When Barbara gets home, Eddie is in the process of packing his bags; he can no longer afford to pay his rent. Barbara gives him the $100 she received from Bradley and tells him about his new job. Later, Eddie and Barbara meet in the park and realize that they are in love. The next night at the dance hall, Barbara receives a gift of a new dress, but is disappointed when she sees that it was sent by Bradley. Eddie arrives at the dance hall and asks Barbara to marry him. Barbara accepts his proposal and soon quits her job.

Five months later, Eddie meets his old friend Ralph Clark and Ralph's sister Nancy, and does not reveal that he is now married. They play cards together and Eddie loses $240, something he hides from Barbara. He claims to be at a convention, but in fact he meets up with Nancy. Later, Eddie returns to find the rent and utilities past due because he has spent his pay gambling. Meanwhile, Barbara returns to work at the dance hall, where she sees Bradley occasionally.

Later, Barbara returns home and discovers Eddie packing his bags. Admitting that he stole $5,000 from Bradley's office safe, he tells her that he lost that money playing the stock market. Barbara is able to talk him into staying, and she visits Bradley and asks him for a $5,000 loan. Initially somewhat perturbed, knowing it's for somebody else, Bradley agrees because he is in love with her. She confides in him that the money is for returning the amount Eddie embezzled from the company safe. Bradley tells her that it won't be a loan, but a gift to her. The next morning, Barbara presents the money to Eddie, who accepts it immediately. When Eddie returns from work, he and Barbara engage in a jealous fight due to his finding out she got the money from Bradley. Eddie accuses Barbara of spending the night with Bradley to get the money but she denies it. Barbara packs her belongings and leaves Eddie, having had enough of him. Eddie then visits Bradley's home and confronts him for taking Barbara away from him. Eddie challenges him to bring Barbara to set the record straight, but Eddie tell him that 'he kicked her out.' Bradley admonishes Eddie that before he is kicked out of his home, not to drag Barbara into any scandal resulting from his petty jealousy and misdeeds, reminding him that he is still guilty of embezzlement, but he won't press charges. Utterly defeated, Eddie leaves.
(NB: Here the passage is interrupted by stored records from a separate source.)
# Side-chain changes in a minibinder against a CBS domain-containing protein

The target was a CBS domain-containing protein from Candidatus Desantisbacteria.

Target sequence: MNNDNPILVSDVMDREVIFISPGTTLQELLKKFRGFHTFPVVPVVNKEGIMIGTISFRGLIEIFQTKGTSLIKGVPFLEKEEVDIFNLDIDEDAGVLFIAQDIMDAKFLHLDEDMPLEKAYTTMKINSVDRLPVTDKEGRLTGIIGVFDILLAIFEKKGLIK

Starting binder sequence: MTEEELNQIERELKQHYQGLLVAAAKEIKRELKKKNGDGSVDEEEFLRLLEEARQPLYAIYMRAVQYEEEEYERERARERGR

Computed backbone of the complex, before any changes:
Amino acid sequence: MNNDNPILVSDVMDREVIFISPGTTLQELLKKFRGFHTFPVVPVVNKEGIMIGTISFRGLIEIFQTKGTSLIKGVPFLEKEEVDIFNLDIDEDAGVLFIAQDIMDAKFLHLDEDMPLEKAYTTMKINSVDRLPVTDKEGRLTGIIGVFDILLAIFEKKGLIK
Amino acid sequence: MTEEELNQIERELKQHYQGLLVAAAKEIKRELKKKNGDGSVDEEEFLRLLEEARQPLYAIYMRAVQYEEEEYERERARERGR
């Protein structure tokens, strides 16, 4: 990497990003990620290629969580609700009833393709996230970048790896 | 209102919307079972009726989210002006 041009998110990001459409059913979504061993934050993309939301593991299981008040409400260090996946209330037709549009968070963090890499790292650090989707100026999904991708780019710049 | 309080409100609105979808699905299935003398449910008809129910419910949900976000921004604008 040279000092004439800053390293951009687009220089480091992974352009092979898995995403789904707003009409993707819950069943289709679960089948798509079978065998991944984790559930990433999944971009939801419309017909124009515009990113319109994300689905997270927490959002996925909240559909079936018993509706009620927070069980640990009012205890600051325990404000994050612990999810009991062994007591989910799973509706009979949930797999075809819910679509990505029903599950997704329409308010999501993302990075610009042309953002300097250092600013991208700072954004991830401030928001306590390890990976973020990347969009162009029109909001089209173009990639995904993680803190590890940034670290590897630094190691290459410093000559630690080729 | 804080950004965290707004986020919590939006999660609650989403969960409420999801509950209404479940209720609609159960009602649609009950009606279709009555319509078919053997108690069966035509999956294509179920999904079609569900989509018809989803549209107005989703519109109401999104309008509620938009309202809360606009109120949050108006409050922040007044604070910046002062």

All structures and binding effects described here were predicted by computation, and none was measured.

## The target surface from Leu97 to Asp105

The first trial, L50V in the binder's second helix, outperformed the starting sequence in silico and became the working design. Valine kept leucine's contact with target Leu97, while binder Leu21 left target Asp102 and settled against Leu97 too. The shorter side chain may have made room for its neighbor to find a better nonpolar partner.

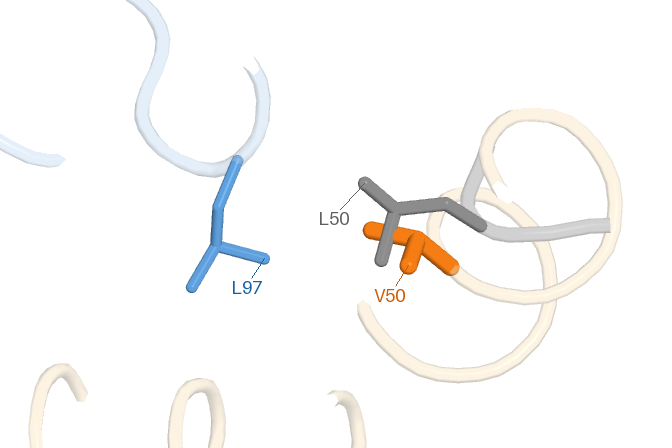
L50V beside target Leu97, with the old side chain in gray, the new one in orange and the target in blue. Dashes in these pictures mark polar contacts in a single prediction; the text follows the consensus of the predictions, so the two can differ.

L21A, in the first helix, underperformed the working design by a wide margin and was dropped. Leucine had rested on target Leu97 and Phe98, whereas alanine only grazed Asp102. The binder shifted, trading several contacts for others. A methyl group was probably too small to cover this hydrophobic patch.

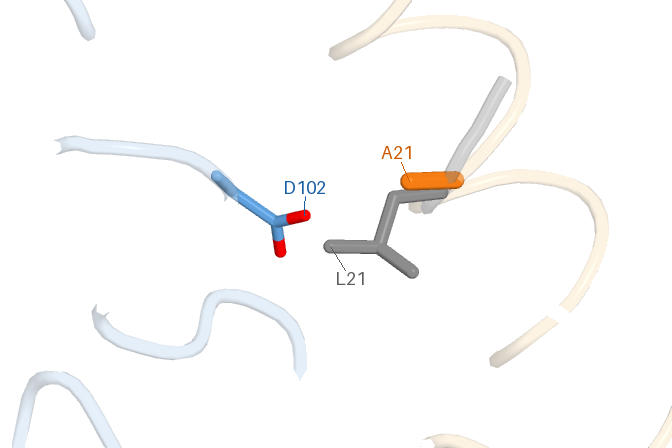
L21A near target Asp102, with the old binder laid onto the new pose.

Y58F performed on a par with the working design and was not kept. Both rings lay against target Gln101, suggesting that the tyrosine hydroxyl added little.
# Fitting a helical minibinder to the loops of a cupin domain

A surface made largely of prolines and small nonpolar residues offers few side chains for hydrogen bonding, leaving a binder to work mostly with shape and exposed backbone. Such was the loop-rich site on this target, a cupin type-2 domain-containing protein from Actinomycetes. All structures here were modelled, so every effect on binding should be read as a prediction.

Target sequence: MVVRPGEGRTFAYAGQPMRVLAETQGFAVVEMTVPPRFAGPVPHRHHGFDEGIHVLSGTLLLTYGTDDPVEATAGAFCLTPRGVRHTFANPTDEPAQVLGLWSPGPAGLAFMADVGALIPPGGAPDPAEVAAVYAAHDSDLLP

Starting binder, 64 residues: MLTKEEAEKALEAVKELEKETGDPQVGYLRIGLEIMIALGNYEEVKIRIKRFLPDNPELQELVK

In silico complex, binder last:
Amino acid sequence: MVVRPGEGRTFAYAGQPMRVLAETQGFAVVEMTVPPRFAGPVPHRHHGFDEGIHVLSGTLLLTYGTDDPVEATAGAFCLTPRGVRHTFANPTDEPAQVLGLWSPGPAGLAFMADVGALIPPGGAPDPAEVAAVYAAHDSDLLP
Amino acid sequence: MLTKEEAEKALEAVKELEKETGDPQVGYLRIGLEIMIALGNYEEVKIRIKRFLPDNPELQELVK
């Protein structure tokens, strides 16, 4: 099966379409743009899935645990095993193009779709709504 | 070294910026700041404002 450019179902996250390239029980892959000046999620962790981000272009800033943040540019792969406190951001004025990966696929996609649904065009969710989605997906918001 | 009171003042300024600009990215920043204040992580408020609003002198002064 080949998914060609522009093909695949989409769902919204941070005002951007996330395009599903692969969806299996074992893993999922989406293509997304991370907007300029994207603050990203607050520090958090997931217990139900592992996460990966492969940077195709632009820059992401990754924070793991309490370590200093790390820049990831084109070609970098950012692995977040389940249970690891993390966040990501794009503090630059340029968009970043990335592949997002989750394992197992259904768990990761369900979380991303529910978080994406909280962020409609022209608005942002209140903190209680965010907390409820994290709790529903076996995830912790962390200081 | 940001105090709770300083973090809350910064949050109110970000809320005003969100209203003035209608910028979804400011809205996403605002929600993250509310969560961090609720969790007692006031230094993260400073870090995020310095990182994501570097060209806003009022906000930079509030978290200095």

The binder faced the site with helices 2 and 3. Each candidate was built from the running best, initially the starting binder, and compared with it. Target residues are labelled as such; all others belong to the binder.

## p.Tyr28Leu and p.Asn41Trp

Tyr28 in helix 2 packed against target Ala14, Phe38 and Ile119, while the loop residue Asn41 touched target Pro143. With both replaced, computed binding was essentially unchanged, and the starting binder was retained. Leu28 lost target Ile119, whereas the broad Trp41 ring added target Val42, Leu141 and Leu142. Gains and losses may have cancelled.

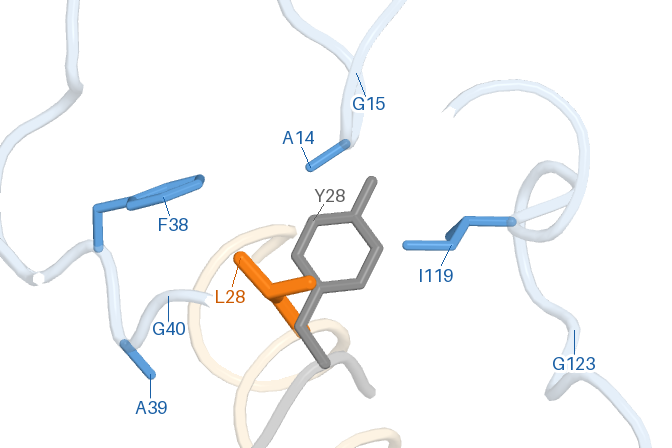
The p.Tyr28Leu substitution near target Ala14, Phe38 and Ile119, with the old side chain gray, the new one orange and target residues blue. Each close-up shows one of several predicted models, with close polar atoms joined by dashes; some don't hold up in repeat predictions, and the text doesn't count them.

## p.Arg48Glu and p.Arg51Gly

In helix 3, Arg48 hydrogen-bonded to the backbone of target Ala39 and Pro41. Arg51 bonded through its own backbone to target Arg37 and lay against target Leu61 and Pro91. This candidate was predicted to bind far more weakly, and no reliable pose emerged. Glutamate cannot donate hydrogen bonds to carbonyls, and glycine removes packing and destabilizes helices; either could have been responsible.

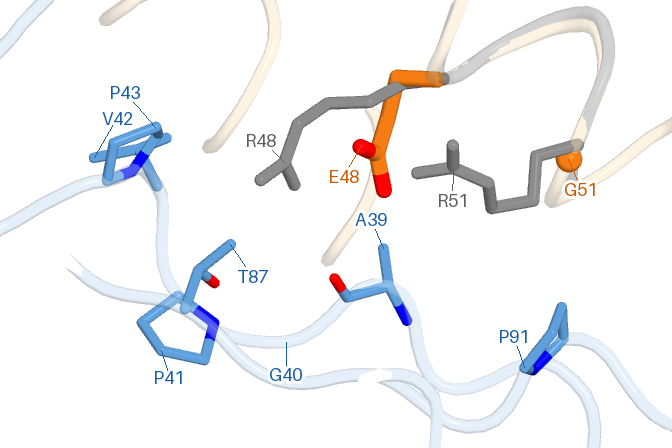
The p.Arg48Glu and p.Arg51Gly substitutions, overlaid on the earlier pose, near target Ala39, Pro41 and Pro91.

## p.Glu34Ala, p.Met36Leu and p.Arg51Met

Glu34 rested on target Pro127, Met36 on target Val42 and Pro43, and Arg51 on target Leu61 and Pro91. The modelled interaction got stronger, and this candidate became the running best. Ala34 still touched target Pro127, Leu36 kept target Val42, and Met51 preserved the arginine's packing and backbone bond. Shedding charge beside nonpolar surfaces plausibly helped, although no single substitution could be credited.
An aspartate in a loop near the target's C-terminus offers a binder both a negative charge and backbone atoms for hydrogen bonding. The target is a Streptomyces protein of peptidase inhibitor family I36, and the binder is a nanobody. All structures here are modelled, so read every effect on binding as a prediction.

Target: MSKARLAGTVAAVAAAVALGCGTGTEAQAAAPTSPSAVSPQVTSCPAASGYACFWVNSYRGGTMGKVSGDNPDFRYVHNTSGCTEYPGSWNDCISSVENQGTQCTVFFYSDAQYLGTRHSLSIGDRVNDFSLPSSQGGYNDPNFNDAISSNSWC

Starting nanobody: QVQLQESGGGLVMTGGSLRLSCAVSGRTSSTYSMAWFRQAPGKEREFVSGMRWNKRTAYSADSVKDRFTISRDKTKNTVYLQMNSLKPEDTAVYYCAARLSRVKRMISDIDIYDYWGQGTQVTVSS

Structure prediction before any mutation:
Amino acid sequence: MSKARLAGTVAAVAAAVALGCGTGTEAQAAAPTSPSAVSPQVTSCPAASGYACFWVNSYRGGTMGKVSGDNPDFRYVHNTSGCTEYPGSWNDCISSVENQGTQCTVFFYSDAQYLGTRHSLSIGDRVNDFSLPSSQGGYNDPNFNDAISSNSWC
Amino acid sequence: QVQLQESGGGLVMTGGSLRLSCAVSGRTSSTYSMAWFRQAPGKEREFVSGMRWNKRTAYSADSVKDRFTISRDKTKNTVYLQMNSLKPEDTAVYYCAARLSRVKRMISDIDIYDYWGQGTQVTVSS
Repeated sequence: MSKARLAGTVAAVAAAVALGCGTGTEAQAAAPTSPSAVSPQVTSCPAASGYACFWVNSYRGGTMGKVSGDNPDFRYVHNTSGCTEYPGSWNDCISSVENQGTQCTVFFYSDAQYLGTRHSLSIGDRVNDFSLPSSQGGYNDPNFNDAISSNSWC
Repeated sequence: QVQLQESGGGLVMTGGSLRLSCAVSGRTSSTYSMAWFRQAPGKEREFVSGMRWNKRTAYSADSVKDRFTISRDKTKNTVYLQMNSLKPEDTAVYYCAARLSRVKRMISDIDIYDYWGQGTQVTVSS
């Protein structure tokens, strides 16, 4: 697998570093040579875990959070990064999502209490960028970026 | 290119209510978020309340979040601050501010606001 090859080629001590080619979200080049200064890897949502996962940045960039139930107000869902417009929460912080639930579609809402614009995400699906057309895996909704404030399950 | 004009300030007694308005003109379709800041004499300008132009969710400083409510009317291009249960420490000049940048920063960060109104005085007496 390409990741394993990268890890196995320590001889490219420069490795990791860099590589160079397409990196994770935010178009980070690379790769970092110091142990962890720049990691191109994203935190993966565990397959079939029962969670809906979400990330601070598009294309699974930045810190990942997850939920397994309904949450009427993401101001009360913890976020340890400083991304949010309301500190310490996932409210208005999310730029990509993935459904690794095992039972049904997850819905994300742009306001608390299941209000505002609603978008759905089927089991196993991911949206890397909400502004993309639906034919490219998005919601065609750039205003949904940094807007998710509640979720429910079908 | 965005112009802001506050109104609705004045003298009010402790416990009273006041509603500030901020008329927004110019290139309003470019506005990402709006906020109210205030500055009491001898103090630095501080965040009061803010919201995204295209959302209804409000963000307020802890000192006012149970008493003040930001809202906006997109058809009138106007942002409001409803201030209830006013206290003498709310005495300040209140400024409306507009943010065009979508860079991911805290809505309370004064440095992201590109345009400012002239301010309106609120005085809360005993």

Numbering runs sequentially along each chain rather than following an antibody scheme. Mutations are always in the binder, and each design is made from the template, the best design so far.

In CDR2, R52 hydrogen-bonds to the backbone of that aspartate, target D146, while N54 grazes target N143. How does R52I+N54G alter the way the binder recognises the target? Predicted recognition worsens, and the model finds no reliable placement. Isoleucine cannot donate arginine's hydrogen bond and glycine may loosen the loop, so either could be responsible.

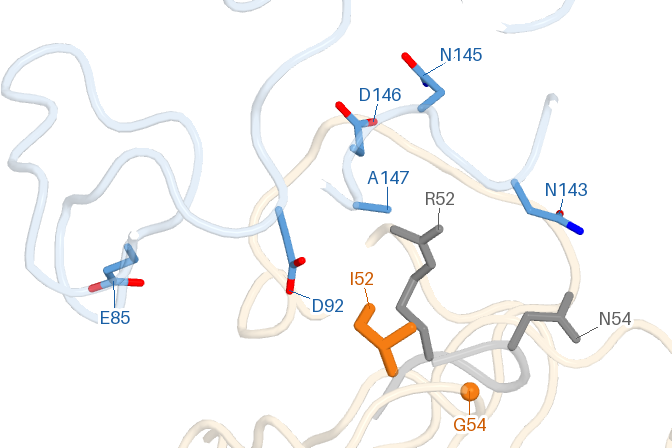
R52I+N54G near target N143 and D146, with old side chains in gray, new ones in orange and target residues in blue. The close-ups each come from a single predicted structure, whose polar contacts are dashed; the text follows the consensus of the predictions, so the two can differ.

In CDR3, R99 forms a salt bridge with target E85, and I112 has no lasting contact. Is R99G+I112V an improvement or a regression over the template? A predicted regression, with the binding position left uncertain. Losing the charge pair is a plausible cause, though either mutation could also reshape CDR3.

Now having left Eddie, Barbara returns to the dance hall, where she is met by Bradley who has two tickets for an ocean liner to France, where Barbara can obtain a divorce and marry him. Barbara agrees, and as they both admit they are glutton for punishment but like others, that they also need to eat.

==Cast==
- Barbara Stanwyck as Barbara O'Neill
- Ricardo Cortez as Bradley Carlton
- Monroe Owsley as Eddie Miller
- Sally Blane as Molly
- Blanche Friderici as Mrs Blanchard
- Martha Sleeper as Nancy Clark
- David Newell as Ralph Sheridan
- Victor Potel as Smith
- Sidney Bracey as Wilson
- Abe Lyman and His Orchestra
- Aggie Herring as Mrs Carney
- Harry Todd as Mr Carney
- Phyllis Crane as Eunice
- Olive Tell as Mrs Carlton
- Al Hill as Jones
- Pat Harmon as Casey

(Cast list as per AFI's database)

==Production==
The film was also shot in a Spanish language version, directed by Christy Cabanne. The Spanish version stars Lupita Tovar, Ramón Pereda, and René Cardona.